David Griffiths, consultant en droits de l’homme à la Chatham House, un groupe de réflexion londonien, a qualifié le vote de « point négatif » pour l’organe des droits de l’homme des Nations unies.
Cependant, les groupes de défense des droits et les experts préfèrent voir le verre à moitié plein.
Une victoire à la Pyrrhus pour Pékin
Olaf Wientzek, directeur du bureau genevois de la Fondation Konrad Adenauer, a souligné que le vote avait « absolument sapé la crédibilité du Conseil des droits de l’homme de l’ONU », tout en déclarant à l’AFP que le résultat avait forcé tout le monde à se manifester et à prendre position. Rien que cela, selon lui, valait la peine de faire des efforts.
Phil Lynch, directeur exécutif de l’ONG International Service for Human Rights, a noté qu’il s’agissait d’une victoire écrasante pour Pékin : une victoire qui a coûté si cher qu’elle a ressemblé à une défaite.
Il en veut pour preuve le score très serré. « Nous n’avons pas remporté le vote, mais la marge étroite donne vraiment le sentiment que c’est une cause que nous devons défendre et que la Chine ne peut pas continuer à bénéficier de l’impunité face aux crimes contre l’humanité ».
Il a également fait valoir que la partie chinoise s’était massivement mobilisée, exerçant même une énorme pression, proférant toutes sortes de menaces et « offrant des incitations » aux délégations pour qu’elles s’opposent au texte, et que même si celui-ci avait été rejeté avec une marge très très faible, c’était tout de même un encouragement !
« Ce n’est pas comme si ce rapport sur le Xinjiang allait être jeté à la poubelle et qu’on n’en parle plus jamais. Je serais surpris si le sujet ne revenait jamais sur le tapis », a déclaré M. Wientzek,
« Le camp occidental doit maintenant essayer de trouver une stratégie gagnante début 2023 et avant la prochaine réunion du Conseil. Un facteur important est que la composition du conseil va changer entre-temps. »

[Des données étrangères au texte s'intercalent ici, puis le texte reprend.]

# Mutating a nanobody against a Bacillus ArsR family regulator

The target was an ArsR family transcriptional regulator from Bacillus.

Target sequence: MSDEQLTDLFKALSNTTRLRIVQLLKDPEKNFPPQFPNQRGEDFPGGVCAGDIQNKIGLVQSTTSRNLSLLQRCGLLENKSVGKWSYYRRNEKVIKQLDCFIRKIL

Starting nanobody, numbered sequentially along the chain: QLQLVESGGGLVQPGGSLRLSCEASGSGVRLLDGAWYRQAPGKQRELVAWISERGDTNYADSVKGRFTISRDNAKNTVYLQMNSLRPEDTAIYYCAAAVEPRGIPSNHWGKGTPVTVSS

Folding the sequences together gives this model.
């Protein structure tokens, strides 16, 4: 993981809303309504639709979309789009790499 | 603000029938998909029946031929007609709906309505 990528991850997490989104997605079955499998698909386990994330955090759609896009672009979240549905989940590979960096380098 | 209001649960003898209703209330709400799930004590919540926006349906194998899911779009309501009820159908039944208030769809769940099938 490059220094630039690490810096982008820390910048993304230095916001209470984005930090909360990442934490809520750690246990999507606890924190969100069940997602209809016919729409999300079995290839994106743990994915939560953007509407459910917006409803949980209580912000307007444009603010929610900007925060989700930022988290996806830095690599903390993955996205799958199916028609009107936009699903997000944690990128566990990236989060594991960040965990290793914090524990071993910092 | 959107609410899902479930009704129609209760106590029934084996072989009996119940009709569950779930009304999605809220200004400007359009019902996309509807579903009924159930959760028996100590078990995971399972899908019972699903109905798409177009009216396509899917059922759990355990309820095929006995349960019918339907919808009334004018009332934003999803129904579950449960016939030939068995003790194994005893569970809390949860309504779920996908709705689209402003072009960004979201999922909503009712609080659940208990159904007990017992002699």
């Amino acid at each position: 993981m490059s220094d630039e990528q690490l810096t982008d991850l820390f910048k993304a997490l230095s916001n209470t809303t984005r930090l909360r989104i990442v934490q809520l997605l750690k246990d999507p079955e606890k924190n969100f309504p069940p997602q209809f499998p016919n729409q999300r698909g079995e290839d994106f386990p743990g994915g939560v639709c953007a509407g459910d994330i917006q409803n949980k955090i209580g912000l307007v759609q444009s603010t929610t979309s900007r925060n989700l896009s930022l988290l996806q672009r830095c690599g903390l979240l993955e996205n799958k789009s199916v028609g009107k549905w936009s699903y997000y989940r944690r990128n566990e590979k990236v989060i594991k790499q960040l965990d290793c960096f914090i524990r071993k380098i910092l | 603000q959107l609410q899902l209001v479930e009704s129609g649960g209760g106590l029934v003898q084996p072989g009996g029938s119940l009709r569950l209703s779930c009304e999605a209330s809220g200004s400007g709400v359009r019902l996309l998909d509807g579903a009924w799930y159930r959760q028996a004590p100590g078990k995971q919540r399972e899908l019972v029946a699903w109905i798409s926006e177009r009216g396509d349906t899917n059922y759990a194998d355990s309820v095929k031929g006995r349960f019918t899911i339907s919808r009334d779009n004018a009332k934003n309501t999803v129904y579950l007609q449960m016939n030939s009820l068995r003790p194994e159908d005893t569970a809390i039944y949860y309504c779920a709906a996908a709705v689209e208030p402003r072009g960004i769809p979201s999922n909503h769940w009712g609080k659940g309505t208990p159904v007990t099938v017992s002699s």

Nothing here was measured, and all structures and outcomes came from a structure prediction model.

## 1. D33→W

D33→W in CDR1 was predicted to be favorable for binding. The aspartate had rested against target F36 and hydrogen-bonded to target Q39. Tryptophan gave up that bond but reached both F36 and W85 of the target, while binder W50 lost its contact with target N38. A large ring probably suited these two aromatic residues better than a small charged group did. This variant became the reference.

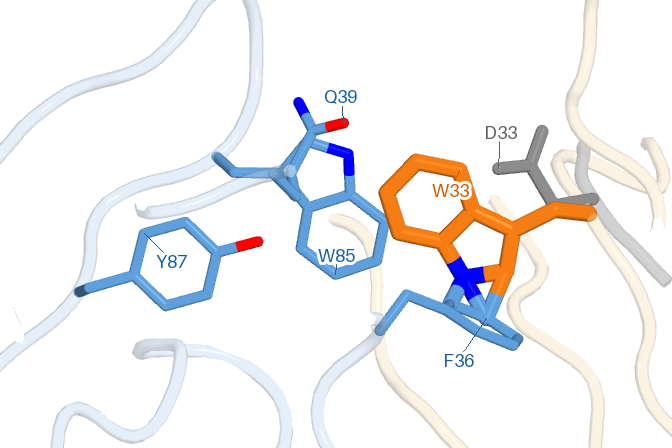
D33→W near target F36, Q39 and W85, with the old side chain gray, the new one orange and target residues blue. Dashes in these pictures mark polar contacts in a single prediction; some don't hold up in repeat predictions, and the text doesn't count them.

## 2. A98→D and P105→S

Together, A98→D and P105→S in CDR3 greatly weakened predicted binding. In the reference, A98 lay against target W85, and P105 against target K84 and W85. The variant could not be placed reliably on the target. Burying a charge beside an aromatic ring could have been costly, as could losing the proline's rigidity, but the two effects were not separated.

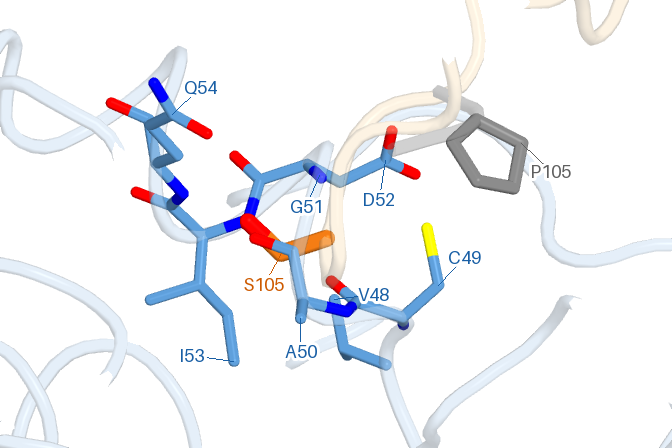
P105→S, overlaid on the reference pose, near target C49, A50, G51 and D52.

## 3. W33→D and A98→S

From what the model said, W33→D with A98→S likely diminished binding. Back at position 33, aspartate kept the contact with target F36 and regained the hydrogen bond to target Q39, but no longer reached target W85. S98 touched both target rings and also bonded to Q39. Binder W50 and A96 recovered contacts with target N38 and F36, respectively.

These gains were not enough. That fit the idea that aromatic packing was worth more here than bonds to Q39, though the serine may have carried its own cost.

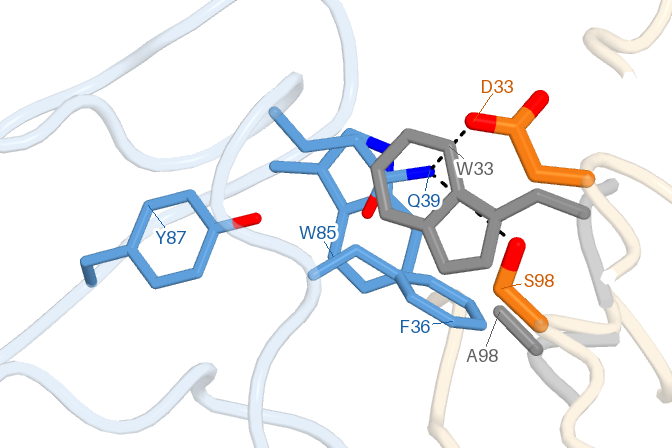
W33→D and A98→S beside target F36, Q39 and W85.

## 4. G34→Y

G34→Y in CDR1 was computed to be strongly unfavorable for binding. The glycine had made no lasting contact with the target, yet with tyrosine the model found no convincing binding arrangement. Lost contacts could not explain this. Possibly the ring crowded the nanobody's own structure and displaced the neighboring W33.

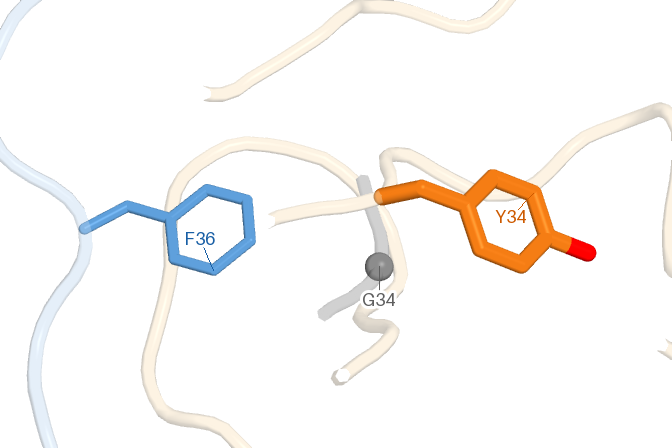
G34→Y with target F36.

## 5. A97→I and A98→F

Mardi, l’Assemblée générale des Nations unies à New York élira 14 nouveaux membres pour la période de 2023 à 2025. M. Wientzek a déclaré que l’équilibre pourrait évoluer avec un changement dans un ou deux pays ou gouvernements.

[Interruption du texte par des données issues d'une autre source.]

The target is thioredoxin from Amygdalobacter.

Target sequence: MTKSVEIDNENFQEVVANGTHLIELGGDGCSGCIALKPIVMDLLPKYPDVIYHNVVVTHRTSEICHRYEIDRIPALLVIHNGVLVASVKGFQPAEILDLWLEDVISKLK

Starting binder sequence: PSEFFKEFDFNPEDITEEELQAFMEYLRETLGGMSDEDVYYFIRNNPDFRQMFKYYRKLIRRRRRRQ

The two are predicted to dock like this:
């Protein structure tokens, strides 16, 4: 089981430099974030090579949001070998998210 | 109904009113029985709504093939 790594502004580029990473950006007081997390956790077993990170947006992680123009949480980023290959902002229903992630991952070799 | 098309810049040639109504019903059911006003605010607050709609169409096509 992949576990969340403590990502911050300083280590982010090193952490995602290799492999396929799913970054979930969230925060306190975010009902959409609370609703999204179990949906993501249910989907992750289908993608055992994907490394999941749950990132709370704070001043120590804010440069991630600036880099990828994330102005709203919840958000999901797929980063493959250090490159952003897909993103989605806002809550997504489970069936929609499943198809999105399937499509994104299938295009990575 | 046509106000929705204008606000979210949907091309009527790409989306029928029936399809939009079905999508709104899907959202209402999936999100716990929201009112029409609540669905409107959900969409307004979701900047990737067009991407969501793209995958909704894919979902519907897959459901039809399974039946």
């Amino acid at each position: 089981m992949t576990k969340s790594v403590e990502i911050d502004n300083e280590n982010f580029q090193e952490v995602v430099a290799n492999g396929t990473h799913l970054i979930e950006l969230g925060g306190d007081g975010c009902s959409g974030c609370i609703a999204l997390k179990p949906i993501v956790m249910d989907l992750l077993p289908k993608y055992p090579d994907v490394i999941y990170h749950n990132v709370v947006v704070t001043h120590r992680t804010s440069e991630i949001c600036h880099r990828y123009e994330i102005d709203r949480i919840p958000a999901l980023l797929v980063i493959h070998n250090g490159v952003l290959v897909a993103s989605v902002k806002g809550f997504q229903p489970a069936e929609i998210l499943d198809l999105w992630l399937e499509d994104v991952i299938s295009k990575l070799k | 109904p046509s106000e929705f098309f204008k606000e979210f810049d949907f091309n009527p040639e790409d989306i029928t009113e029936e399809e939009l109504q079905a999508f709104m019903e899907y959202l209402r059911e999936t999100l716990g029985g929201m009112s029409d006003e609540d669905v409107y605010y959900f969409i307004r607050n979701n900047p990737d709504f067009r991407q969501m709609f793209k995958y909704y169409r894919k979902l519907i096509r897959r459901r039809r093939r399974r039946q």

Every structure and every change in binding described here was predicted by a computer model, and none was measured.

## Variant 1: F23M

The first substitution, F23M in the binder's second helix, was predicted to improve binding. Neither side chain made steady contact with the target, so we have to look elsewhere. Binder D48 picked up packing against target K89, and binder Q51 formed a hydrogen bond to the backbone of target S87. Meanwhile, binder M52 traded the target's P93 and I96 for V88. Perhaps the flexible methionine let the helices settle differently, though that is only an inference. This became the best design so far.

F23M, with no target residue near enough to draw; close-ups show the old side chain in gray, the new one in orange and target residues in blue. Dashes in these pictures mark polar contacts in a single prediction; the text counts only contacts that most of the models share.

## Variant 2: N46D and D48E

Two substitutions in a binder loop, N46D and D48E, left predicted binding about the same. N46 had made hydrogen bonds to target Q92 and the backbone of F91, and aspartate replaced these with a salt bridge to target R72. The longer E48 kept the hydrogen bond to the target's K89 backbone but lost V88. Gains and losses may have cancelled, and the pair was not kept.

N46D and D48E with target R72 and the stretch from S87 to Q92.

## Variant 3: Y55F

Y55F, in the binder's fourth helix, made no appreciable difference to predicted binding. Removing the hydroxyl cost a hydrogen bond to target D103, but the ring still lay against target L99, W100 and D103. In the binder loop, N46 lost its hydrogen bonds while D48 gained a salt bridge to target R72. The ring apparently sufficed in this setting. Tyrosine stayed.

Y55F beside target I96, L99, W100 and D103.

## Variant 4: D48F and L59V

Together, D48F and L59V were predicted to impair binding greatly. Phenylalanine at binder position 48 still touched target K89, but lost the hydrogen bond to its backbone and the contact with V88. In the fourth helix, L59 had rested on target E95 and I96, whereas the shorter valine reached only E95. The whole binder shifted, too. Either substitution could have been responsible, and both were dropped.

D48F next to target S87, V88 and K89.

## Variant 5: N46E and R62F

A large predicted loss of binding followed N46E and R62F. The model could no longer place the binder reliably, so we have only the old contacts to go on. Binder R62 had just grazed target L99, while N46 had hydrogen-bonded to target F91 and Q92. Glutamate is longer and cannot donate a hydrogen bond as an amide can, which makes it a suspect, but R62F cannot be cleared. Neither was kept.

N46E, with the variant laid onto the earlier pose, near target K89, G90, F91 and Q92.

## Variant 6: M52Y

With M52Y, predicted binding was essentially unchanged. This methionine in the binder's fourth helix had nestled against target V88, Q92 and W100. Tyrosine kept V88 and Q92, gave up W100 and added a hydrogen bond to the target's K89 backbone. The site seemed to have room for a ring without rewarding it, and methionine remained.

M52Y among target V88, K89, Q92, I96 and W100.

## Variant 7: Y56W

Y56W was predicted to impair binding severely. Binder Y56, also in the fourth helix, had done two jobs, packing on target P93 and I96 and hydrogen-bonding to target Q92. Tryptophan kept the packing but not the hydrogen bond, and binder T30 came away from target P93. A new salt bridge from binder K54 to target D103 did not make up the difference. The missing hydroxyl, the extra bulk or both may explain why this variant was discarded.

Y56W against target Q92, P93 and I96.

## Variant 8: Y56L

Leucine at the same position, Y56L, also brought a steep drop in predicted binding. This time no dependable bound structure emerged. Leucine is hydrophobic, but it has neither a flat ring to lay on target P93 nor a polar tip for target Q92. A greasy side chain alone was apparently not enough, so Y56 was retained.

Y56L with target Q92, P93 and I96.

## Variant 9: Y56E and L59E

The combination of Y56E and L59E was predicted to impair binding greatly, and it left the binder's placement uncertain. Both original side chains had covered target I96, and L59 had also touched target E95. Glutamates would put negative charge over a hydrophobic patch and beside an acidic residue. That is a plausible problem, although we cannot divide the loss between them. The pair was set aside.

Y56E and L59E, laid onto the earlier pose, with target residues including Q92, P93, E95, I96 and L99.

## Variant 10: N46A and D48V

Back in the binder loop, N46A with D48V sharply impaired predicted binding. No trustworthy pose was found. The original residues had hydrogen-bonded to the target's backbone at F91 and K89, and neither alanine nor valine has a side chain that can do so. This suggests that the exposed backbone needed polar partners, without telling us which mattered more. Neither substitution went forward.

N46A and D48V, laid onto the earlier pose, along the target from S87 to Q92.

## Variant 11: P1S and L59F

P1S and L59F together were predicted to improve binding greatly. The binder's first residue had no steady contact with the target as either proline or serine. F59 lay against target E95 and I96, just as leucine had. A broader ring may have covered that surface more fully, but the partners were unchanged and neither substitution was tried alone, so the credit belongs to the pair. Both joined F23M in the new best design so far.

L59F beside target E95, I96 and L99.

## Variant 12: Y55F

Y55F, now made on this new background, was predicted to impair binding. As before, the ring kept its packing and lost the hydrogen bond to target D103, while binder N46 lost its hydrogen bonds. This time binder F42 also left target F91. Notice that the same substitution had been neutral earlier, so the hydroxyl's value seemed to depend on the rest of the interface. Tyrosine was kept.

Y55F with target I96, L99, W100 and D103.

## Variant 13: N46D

Vendredi, le Conseil des droits de l’homme des Nations unies a adopté sa toute première résolution visant à surveiller la répression de l’opposition par la Russie.
En conséquence, 17 pays ont voté pour, tandis que six ont voté contre et 24 se sont abstenus.
De l’avis des experts, ces deux votes montrent une nette différence de diplomatie entre la Chine et la Russie, l’un des cinq membres permanents du Conseil de sécurité de l’ONU.